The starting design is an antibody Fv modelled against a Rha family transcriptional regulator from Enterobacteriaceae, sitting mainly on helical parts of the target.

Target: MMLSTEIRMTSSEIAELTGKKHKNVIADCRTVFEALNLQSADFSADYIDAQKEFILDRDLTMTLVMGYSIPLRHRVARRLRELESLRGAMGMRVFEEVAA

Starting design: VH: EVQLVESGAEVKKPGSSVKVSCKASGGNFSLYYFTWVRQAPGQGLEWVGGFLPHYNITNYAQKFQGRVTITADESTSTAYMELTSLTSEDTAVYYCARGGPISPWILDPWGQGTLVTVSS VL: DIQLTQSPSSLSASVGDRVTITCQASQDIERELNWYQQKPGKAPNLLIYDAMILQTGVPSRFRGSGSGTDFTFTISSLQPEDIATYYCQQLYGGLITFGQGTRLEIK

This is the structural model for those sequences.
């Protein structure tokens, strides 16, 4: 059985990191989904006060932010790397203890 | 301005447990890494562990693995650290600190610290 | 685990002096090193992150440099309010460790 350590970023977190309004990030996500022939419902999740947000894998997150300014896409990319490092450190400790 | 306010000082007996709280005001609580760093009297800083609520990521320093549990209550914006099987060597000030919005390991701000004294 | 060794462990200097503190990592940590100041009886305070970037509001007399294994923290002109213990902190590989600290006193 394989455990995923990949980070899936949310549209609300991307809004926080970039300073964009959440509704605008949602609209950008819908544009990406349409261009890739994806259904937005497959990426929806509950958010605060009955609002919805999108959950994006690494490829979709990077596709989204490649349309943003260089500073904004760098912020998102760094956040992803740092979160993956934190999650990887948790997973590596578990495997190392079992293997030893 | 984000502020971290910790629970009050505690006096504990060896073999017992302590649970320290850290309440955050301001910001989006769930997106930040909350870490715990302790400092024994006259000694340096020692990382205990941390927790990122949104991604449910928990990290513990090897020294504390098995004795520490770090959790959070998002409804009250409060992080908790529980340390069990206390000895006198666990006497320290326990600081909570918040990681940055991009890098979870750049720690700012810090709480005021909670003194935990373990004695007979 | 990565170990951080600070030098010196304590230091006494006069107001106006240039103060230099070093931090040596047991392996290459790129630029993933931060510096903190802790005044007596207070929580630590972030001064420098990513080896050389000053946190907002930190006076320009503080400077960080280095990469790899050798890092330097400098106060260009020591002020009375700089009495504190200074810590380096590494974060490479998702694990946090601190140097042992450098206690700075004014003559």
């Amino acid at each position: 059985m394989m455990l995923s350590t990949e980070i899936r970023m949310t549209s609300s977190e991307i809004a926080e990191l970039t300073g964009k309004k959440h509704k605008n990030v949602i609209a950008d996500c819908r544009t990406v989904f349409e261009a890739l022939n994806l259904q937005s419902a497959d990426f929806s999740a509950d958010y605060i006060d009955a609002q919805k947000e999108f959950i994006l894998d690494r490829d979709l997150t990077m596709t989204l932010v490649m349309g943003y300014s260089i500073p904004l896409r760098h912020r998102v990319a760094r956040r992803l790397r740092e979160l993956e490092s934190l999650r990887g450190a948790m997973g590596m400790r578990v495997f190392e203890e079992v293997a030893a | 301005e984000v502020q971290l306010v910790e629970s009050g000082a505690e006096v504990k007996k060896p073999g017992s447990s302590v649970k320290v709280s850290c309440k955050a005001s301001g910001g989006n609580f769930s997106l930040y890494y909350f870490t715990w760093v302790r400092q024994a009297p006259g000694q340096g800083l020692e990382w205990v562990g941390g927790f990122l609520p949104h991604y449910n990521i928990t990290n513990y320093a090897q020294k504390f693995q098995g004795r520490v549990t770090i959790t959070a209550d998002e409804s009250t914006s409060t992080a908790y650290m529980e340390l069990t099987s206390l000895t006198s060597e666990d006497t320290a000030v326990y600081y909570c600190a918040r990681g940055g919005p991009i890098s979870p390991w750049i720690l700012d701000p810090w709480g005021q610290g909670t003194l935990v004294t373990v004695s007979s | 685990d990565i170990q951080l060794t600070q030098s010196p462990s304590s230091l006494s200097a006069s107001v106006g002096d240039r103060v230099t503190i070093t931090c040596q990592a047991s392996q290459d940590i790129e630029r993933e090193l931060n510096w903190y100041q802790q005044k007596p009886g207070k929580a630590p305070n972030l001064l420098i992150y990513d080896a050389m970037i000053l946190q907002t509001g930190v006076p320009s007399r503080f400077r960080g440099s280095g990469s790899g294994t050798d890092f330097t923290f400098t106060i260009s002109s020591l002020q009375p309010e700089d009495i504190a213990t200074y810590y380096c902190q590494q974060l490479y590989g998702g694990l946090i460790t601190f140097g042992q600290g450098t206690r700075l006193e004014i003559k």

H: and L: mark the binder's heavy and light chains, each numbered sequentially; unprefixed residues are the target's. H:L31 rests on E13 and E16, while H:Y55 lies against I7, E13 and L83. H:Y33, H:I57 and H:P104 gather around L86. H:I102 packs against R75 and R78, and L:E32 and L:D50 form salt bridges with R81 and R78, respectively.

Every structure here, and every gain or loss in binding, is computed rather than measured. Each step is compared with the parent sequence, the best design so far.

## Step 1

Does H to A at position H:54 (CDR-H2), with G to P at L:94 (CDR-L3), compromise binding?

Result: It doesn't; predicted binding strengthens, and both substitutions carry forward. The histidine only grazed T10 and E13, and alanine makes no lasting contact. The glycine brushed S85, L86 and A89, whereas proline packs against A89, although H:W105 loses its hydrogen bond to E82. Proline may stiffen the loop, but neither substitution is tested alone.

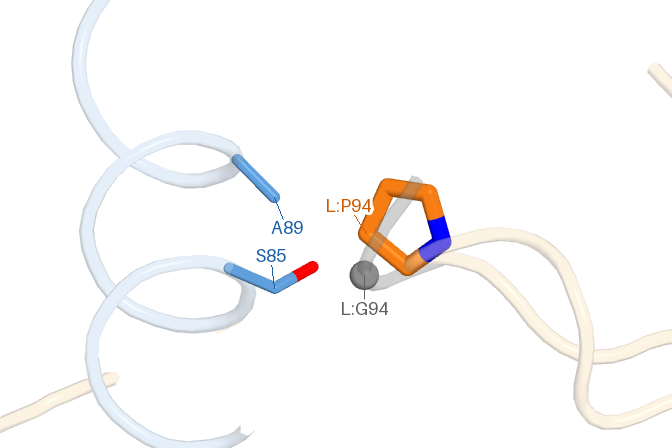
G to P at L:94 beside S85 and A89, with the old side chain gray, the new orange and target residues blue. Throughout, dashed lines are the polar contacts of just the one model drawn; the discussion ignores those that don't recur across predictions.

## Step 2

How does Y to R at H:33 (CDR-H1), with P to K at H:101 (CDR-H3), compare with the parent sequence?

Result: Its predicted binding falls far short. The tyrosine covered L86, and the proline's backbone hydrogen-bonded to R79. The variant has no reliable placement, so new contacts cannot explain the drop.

→ How to complete this task:
Return only the exact lines from the opening of the records through the line that contains "This is the", both included.

→ Answer to this problem:
The starting design is an antibody Fv modelled against a Rha family transcriptional regulator from Enterobacteriaceae, sitting mainly on helical parts of the target.

Target: MMLSTEIRMTSSEIAELTGKKHKNVIADCRTVFEALNLQSADFSADYIDAQKEFILDRDLTMTLVMGYSIPLRHRVARRLRELESLRGAMGMRVFEEVAA

Starting design: VH: EVQLVESGAEVKKPGSSVKVSCKASGGNFSLYYFTWVRQAPGQGLEWVGGFLPHYNITNYAQKFQGRVTITADESTSTAYMELTSLTSEDTAVYYCARGGPISPWILDPWGQGTLVTVSS VL: DIQLTQSPSSLSASVGDRVTITCQASQDIERELNWYQQKPGKAPNLLIYDAMILQTGVPSRFRGSGSGTDFTFTISSLQPEDIATYYCQQLYGGLITFGQGTRLEIK

This is the structural model for those sequences.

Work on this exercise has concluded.